先日、ハーバードビジネススクールのDr. Lynton Hayes(Executive Director, Executive Education)が来日していたので、秋以降に予定しているG研(グローバル人材育成研究会)の講演に関するランチミーティングを行った。
そこで、Lyntonからとてもいい話を聞いた。
彼がボストンからニューヨークにタクシーで向かったときの話だ。ドライバーは、運転席から少ししか頭が見えないとても小柄な老婦人だった。彼女はアメリカに13年前にインドから移民し、ずっとタクシードライバーをしている。Lyntonが、『こちらの生活はどうですか?』と聞いたところ、彼女は息子の話を始めた。彼女がなぜがんばって仕事をしているのかは、すべて息子のためなのだ。
ハーバード大学は、お金がなくても優秀な学生を奨学金で入学させることに熱心である。実際、世帯年収6万ドル(約600万円まで)だと授業料は無料である。
その資金は、ハーバード大学卒で成功した人々から基金として寄付されているものを使っている(350億ドル、3兆5000億円近くあるらしい)。

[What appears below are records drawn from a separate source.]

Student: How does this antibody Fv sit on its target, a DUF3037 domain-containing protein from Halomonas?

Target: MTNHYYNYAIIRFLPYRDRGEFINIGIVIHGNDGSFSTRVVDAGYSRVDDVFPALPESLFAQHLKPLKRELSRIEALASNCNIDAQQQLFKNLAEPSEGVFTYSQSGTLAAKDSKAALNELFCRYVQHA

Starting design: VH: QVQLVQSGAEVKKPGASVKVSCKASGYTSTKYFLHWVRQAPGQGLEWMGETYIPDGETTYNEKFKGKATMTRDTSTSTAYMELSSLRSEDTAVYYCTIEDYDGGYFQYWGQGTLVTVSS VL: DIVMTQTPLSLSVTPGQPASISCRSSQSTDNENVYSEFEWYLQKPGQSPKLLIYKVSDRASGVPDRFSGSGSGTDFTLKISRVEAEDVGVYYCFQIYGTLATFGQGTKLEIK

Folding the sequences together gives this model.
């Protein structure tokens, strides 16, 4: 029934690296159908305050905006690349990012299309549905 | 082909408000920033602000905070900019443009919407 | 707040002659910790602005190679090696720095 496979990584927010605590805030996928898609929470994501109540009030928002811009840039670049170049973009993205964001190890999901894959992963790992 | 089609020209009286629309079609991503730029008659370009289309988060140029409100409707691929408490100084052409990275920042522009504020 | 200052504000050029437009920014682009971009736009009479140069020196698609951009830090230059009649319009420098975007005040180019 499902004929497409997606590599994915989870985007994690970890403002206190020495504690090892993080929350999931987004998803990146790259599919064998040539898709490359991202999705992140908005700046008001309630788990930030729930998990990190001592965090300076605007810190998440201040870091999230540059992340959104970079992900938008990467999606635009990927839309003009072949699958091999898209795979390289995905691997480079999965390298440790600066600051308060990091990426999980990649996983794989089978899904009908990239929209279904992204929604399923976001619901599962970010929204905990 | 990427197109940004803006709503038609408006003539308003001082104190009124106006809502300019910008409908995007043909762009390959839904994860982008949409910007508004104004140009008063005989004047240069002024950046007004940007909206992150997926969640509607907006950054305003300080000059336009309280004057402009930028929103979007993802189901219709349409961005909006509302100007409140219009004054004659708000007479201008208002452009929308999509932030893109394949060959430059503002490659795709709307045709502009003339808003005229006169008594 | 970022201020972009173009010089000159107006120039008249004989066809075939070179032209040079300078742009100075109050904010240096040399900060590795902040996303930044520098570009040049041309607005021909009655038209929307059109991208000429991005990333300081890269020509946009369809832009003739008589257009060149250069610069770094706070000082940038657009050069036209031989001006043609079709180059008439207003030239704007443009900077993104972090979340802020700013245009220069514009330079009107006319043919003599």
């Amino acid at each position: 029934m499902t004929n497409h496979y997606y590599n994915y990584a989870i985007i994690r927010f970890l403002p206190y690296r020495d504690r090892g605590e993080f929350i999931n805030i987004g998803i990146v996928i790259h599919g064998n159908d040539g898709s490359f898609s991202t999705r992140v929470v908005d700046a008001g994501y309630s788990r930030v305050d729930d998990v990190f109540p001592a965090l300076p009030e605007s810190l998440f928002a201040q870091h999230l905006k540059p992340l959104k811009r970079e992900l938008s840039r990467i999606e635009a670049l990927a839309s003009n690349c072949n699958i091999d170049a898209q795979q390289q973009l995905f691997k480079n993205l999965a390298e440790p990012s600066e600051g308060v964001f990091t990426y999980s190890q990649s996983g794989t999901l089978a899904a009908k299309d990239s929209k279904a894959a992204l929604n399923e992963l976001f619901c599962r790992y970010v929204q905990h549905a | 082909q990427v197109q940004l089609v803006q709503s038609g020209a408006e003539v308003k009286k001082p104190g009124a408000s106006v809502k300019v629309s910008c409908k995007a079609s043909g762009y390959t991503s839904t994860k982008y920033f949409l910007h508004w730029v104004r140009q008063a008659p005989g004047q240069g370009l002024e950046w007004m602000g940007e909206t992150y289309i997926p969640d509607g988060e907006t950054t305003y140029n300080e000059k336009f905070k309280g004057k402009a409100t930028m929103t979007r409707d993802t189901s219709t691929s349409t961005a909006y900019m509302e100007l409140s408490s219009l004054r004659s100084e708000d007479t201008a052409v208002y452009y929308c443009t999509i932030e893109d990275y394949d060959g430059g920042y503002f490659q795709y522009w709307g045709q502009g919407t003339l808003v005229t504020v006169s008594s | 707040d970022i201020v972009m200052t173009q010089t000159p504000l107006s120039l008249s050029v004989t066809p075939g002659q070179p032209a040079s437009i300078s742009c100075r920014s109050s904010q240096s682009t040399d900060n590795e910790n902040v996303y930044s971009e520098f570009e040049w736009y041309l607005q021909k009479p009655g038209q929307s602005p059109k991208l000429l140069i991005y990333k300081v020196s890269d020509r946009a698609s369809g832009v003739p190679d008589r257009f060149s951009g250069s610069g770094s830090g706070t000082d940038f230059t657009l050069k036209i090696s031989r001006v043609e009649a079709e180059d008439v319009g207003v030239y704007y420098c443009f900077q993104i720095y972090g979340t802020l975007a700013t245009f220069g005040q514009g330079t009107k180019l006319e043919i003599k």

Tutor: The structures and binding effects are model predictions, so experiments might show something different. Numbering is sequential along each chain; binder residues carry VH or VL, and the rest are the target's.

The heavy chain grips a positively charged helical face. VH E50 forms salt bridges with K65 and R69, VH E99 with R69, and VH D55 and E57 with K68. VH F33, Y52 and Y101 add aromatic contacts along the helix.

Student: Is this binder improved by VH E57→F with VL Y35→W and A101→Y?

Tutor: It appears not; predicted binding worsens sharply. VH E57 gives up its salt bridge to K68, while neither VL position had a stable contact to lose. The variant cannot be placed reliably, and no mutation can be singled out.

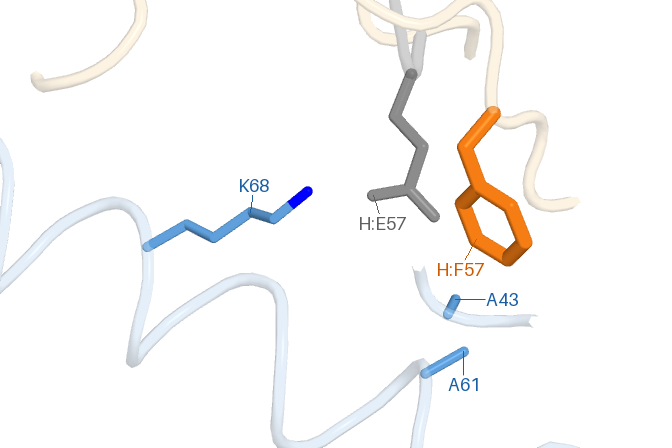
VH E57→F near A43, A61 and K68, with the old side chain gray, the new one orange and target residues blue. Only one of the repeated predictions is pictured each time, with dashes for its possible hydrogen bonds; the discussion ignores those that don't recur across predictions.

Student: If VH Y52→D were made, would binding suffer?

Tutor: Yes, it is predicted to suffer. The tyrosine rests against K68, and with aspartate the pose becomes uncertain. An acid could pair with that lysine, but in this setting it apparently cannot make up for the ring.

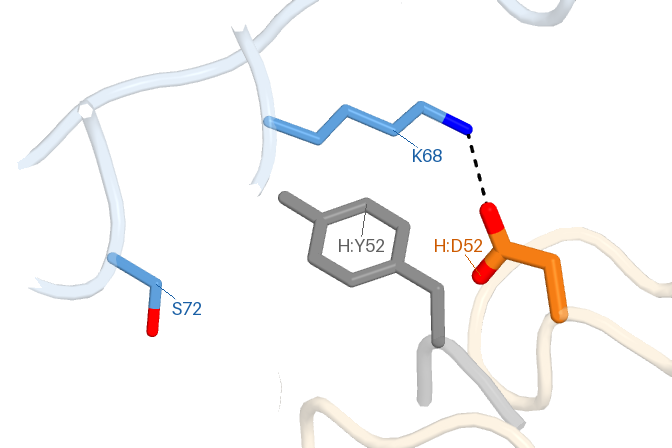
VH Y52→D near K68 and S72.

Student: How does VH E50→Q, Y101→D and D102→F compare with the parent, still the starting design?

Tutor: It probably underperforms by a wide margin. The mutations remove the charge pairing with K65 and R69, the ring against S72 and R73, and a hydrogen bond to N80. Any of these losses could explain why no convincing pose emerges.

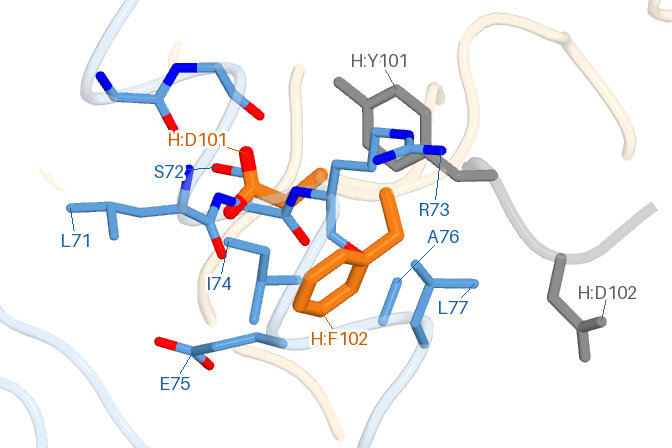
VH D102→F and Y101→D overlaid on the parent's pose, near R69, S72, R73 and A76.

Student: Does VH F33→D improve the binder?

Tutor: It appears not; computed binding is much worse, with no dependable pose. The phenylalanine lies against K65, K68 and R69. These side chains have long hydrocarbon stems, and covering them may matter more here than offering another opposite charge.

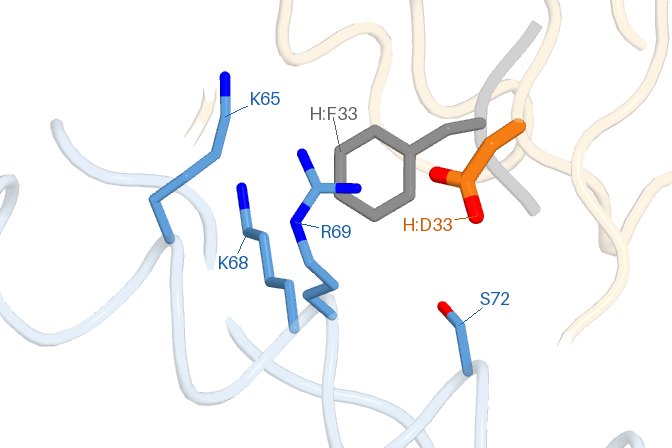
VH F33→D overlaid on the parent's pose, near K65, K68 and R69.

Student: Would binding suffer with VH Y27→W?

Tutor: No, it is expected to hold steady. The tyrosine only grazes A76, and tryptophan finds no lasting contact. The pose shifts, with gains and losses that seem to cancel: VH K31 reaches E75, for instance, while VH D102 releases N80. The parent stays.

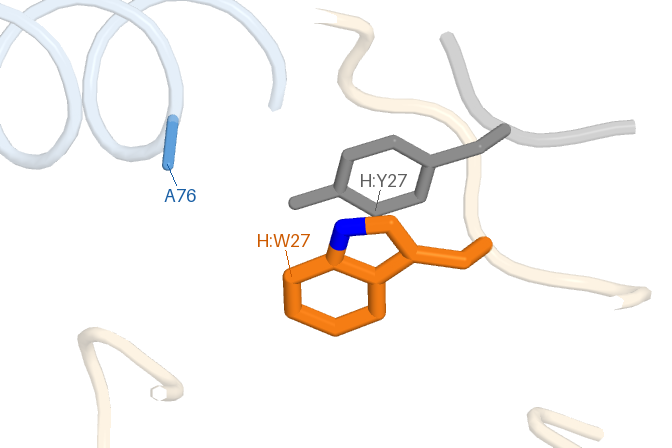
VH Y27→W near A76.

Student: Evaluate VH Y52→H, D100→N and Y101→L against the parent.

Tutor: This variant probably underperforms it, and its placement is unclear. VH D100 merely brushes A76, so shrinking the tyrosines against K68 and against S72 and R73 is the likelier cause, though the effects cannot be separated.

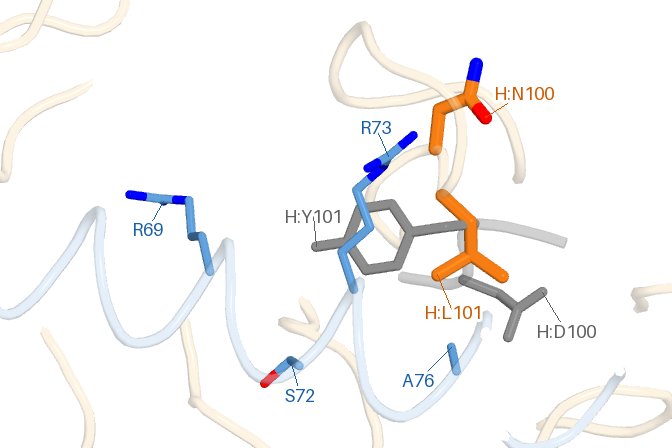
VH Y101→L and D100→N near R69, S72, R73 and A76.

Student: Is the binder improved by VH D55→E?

そのインド系の老婦人は『息子がハーバード大学に合格したの!』と本当に嬉しそうに語ったそうだ。彼はその奨学金制度で合格した学生の一人だったのだ。
Lyntonは奨学金制度が、世界中の優秀な人々の役に立っていることを実感し感動し、敢えて自分がハーバード大学の人間であることを告げずにタクシーをおりた。